Chemical abundances in Seyfert galaxies VI. Empirical abundance calibration

TL;DR

This study develops an empirical calibration method for determining oxygen abundance in Seyfert galaxy nuclei using emission line ratios, validated against direct Te-method estimates across a wide metallicity range.

Contribution

It introduces a bi-dimensional calibration between R23, P, and O/H specifically for Seyfert galaxies, expanding the tools for metallicity estimation in active galactic nuclei.

Findings

R23 is a reliable oxygen abundance indicator in Seyferts.

O/H estimates from the calibration agree with Te-method across metallicities.

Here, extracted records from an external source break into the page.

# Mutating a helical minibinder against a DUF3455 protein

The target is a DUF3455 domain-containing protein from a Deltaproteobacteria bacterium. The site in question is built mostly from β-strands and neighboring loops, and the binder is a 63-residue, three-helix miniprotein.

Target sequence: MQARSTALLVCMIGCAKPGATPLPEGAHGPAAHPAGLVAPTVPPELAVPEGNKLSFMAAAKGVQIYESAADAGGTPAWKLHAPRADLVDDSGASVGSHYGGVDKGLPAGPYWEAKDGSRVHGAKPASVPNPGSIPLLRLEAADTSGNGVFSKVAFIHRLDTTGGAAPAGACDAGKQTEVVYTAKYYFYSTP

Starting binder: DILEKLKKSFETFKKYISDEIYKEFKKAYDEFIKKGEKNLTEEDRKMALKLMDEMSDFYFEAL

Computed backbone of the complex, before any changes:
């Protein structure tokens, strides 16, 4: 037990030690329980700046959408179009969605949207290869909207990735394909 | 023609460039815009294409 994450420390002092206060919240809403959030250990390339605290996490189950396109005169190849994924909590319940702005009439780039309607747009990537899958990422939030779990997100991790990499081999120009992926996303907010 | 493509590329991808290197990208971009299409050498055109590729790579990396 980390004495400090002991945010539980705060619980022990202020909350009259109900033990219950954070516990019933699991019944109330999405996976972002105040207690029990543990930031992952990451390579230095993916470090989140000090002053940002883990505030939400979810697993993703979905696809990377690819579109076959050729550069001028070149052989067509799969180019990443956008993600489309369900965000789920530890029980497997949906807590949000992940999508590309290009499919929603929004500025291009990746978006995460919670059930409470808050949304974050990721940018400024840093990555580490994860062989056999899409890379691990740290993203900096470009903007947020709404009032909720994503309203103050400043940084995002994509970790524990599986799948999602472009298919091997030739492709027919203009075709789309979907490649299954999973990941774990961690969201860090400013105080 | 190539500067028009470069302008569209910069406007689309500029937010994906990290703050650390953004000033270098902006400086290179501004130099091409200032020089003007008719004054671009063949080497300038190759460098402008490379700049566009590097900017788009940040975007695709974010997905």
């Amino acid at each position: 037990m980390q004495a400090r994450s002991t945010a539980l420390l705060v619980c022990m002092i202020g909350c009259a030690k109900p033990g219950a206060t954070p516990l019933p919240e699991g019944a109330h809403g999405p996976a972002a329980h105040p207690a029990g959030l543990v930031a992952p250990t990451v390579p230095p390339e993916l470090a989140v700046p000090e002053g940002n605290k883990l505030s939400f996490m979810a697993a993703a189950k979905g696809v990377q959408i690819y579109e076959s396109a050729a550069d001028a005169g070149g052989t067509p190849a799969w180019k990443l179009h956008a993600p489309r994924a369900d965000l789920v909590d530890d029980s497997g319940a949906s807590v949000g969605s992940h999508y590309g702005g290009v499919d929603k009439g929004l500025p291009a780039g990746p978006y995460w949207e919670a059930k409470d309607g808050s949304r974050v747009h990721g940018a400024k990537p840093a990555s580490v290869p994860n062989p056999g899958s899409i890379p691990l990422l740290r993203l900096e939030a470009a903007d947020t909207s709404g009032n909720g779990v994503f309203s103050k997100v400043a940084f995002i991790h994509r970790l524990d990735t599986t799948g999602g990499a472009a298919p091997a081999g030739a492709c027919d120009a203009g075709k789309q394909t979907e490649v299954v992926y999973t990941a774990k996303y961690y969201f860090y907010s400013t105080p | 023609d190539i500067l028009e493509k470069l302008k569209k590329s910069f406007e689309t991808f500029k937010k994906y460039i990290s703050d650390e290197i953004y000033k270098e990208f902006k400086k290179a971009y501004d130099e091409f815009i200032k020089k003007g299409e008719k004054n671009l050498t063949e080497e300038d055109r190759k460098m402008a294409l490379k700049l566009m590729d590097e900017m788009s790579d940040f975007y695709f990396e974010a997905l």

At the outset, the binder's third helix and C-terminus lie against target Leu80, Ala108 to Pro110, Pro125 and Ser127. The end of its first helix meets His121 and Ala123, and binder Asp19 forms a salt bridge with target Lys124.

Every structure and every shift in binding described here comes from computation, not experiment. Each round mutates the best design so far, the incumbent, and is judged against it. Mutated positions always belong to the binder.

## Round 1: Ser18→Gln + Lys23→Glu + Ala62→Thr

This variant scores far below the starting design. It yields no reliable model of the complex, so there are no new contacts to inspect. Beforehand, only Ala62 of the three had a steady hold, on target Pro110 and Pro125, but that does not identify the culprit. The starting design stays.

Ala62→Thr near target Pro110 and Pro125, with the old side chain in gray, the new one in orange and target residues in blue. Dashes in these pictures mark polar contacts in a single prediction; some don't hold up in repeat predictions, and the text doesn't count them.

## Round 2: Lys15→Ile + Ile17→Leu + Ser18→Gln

R23 correlates positively with O/H in AGNs, unlike in star-forming regions.

Abstract

We derived a bi-dimensional calibration between the emission line ratios R23=([O II]3726+3729+[O II]4959+5007)/Hb, P=[([O II]4959+5007)/Hb]/R23 and the oxygen abundance relative to hydrogen (O/H) in the gas phase of Seyferts 1 and 2 nuclei. In view of this, emission-line intensity ratios for a sample of objects taken from the Sloan Digital Sky Survey Data Release 7 (SDSS-DR7) measured by the MPA/JHU group and direct estimates of O/H based on Te-method, adapted for AGNs, are considered. We find no variation of R23 observed along the radii of AGNs which shows that this line ratio is a good oxygen abundance (O/H) indicator for the class of objects considered in this work. The derived O/H = f(R23, P) relation produces O/H values similar to estimations via Te-method in a wide range of metallicities [8.0 < 12+log(O/H) < 9.2]. Conversely to star-forming regions in the high metallicity regime, R23 shows a positive correlation trend with O/H in AGNs. This indicates that the hardness of ionizing radiation is not affected by the metallicities in these objects or Narrow Line Regions (NLRs) are not significantly modified by changes in the Spectral Energy Distribution due to metallicity variations.